Die steigende Inflation ist im Moment die soziale Frage. Am stärksten betroffen ist die einfache Mittelschicht, Angestellte, Arbeiter, aber auch Rentner, Studenten oder Alleinerziehende. Die steigenden Preise für Strom und Heizung sowie die verteuerten Lebensmittel- und Benzinpreise bringen sie an den Rand der Belastung.

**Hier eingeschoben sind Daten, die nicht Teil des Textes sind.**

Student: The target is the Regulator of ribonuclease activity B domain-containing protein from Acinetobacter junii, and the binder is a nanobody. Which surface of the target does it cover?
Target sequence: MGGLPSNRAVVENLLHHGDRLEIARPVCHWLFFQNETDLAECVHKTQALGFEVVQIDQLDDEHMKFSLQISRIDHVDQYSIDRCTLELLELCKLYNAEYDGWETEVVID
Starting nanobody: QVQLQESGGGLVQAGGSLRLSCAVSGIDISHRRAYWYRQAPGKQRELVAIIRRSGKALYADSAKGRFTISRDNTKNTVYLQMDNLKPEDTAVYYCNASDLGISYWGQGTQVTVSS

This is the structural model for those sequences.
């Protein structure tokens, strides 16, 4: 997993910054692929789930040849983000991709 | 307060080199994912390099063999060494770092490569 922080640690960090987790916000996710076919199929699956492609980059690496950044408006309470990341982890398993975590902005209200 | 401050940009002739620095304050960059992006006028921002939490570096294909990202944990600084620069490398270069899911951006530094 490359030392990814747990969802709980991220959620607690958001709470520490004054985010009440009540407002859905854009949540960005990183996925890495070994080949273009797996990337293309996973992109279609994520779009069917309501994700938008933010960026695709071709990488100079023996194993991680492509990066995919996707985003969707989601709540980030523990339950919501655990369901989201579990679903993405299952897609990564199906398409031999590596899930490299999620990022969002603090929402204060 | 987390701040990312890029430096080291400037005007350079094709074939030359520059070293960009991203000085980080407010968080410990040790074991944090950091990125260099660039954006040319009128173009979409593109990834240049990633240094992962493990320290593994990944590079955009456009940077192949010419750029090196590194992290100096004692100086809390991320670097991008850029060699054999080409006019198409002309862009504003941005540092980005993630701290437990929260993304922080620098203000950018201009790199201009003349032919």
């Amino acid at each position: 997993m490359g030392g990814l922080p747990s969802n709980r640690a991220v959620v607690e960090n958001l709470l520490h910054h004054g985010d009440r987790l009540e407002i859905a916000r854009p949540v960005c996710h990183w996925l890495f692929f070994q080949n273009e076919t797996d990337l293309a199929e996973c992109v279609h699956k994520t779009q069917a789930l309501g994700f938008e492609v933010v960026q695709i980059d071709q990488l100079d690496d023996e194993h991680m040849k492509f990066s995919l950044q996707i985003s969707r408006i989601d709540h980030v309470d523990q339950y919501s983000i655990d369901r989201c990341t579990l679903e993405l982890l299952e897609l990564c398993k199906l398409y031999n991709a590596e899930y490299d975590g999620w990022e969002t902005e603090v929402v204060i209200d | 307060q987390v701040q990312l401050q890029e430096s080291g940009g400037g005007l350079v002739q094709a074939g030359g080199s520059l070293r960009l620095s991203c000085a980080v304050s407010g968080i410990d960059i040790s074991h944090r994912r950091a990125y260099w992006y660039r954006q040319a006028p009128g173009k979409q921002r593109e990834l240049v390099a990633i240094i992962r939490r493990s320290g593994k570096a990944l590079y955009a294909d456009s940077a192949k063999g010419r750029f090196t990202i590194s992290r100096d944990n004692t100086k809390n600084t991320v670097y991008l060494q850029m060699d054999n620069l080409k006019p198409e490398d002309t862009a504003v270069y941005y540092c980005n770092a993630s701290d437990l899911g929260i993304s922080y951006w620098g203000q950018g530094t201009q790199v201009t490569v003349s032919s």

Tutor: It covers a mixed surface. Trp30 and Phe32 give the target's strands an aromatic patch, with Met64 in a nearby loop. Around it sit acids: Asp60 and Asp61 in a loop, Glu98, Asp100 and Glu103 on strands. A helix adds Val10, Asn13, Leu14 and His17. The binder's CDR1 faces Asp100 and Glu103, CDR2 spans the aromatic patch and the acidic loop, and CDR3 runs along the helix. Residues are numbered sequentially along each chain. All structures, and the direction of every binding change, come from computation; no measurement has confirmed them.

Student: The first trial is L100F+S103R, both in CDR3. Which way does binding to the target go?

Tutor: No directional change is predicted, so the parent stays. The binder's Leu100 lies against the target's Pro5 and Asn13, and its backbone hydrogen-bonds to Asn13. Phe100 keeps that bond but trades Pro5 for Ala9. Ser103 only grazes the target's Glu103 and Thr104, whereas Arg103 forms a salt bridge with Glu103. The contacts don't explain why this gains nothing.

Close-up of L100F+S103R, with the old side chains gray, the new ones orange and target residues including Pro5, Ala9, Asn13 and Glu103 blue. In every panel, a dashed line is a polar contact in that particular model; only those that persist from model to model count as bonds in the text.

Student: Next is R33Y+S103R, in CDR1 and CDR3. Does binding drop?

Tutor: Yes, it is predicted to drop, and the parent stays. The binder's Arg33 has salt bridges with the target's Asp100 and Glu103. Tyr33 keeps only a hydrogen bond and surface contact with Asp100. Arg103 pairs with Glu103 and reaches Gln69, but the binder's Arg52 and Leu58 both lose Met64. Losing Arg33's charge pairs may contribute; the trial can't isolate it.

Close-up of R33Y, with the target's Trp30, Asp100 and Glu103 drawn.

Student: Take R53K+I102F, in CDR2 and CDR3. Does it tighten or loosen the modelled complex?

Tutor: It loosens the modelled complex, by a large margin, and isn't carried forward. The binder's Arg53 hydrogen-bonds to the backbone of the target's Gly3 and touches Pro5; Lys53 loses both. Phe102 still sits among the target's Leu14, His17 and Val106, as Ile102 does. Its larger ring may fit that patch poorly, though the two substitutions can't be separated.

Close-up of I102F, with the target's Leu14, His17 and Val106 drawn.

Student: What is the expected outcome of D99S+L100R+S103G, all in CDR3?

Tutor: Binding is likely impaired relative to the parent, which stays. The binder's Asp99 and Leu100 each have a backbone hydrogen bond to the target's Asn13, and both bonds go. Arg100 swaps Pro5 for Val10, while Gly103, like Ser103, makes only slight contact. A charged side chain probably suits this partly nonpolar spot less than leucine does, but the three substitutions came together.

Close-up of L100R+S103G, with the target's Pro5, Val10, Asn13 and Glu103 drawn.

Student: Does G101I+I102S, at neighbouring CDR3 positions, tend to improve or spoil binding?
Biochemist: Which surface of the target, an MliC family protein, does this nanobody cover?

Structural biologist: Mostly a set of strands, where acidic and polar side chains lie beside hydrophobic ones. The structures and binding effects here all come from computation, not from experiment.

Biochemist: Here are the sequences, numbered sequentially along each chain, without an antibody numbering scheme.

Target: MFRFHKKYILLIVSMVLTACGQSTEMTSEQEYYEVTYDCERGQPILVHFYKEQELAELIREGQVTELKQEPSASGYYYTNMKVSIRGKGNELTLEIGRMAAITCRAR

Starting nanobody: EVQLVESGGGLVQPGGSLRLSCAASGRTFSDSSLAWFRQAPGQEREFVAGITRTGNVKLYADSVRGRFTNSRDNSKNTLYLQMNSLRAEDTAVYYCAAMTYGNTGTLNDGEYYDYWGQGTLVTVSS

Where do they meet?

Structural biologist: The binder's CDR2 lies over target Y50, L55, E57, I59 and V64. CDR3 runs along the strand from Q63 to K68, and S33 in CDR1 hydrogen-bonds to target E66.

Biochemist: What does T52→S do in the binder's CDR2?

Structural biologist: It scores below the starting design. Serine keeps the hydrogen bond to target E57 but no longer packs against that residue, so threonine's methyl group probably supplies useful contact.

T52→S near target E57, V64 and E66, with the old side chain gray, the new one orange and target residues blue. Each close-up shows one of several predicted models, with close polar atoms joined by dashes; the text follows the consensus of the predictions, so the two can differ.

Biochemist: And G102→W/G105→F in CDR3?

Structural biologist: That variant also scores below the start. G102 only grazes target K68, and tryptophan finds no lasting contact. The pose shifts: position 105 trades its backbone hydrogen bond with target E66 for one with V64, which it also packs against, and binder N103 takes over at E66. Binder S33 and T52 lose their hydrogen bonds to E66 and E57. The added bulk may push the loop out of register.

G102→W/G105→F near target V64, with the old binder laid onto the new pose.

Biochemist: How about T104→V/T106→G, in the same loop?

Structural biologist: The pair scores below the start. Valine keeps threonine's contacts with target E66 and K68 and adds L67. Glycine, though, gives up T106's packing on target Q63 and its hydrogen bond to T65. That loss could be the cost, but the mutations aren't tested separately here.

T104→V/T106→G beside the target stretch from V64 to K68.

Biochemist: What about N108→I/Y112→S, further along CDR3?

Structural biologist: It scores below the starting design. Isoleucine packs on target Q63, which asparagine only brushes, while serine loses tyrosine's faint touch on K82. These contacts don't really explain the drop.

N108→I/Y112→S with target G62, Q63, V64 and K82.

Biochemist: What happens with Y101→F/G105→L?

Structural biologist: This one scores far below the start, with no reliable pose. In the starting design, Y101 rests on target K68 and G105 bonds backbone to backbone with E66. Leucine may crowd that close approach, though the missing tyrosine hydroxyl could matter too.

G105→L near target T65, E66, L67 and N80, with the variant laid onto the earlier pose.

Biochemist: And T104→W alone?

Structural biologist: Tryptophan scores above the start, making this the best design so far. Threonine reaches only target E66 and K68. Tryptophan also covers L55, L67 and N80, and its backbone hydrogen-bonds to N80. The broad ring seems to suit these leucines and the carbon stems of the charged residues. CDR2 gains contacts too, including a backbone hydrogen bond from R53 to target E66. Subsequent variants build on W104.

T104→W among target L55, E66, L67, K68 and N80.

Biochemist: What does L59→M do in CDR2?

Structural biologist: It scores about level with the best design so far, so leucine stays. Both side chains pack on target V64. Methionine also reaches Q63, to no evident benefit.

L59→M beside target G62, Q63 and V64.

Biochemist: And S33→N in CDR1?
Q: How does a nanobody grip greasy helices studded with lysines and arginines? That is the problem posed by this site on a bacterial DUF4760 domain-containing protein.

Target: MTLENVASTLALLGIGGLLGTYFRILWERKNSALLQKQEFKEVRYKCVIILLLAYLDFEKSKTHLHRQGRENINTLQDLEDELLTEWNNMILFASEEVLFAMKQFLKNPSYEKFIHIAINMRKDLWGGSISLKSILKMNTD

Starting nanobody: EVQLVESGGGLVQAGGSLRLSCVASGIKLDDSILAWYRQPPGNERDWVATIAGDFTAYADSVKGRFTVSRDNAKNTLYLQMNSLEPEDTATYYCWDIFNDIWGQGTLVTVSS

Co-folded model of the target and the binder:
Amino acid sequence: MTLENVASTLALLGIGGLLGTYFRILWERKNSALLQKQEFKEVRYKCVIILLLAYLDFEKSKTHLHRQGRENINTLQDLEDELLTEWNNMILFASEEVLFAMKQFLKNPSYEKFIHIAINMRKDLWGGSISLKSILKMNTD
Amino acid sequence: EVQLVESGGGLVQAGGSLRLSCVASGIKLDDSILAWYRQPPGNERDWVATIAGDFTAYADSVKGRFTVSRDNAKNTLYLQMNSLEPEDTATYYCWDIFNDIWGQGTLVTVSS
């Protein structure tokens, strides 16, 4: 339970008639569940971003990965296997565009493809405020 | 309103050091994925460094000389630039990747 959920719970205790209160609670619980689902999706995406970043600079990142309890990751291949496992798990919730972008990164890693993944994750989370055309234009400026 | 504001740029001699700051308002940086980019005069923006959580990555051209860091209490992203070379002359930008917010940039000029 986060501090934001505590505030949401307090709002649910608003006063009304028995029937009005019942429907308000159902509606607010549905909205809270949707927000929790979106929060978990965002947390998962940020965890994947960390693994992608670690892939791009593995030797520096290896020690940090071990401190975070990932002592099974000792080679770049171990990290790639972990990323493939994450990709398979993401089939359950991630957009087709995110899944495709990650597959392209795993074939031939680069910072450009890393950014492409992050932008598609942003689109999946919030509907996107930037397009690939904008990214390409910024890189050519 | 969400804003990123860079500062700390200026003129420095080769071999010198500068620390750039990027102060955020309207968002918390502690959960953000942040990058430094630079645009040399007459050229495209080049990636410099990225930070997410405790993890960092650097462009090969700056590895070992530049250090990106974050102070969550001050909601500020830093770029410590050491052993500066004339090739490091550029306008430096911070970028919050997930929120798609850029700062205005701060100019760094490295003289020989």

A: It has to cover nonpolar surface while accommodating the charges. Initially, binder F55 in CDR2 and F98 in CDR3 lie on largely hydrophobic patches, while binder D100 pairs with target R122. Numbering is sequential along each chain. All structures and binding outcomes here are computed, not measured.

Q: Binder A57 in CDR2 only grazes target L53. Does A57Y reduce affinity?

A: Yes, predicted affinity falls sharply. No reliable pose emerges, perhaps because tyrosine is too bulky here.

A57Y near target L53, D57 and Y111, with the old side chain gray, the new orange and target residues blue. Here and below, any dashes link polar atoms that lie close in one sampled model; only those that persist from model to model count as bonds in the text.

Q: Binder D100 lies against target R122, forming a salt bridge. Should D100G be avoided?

Eine Energiepreisbremse ist das Gebot der Stunde – aus sozialen Gründen und um den Erhalt der Wettbewerbsfähigkeit sicherzustellen

Der Fraktionsvorsitzende der CDU Berlin, Kai Wegner, hat deshalb frühzeitig eine sogenannte Energiepreisbremse gefordert. Er findet, dass der Staat zuallererst an den Kosten ansetzen muss, die er selbst verursacht. Sein Vorschlag ist, die Mehrwertsteuer für Energie und Kraftstoffe zeitweilig zu ermäßigen, eine Halbierung der Energiesteuer vorzunehmen oder die Stromsteuer auf das europäische Mindestmaß abzusenken. Dies ließe sich auch ordnungspolitisch begründen, denn Subventionen dämpfen die Preise nicht und somit auch nicht die Inflation.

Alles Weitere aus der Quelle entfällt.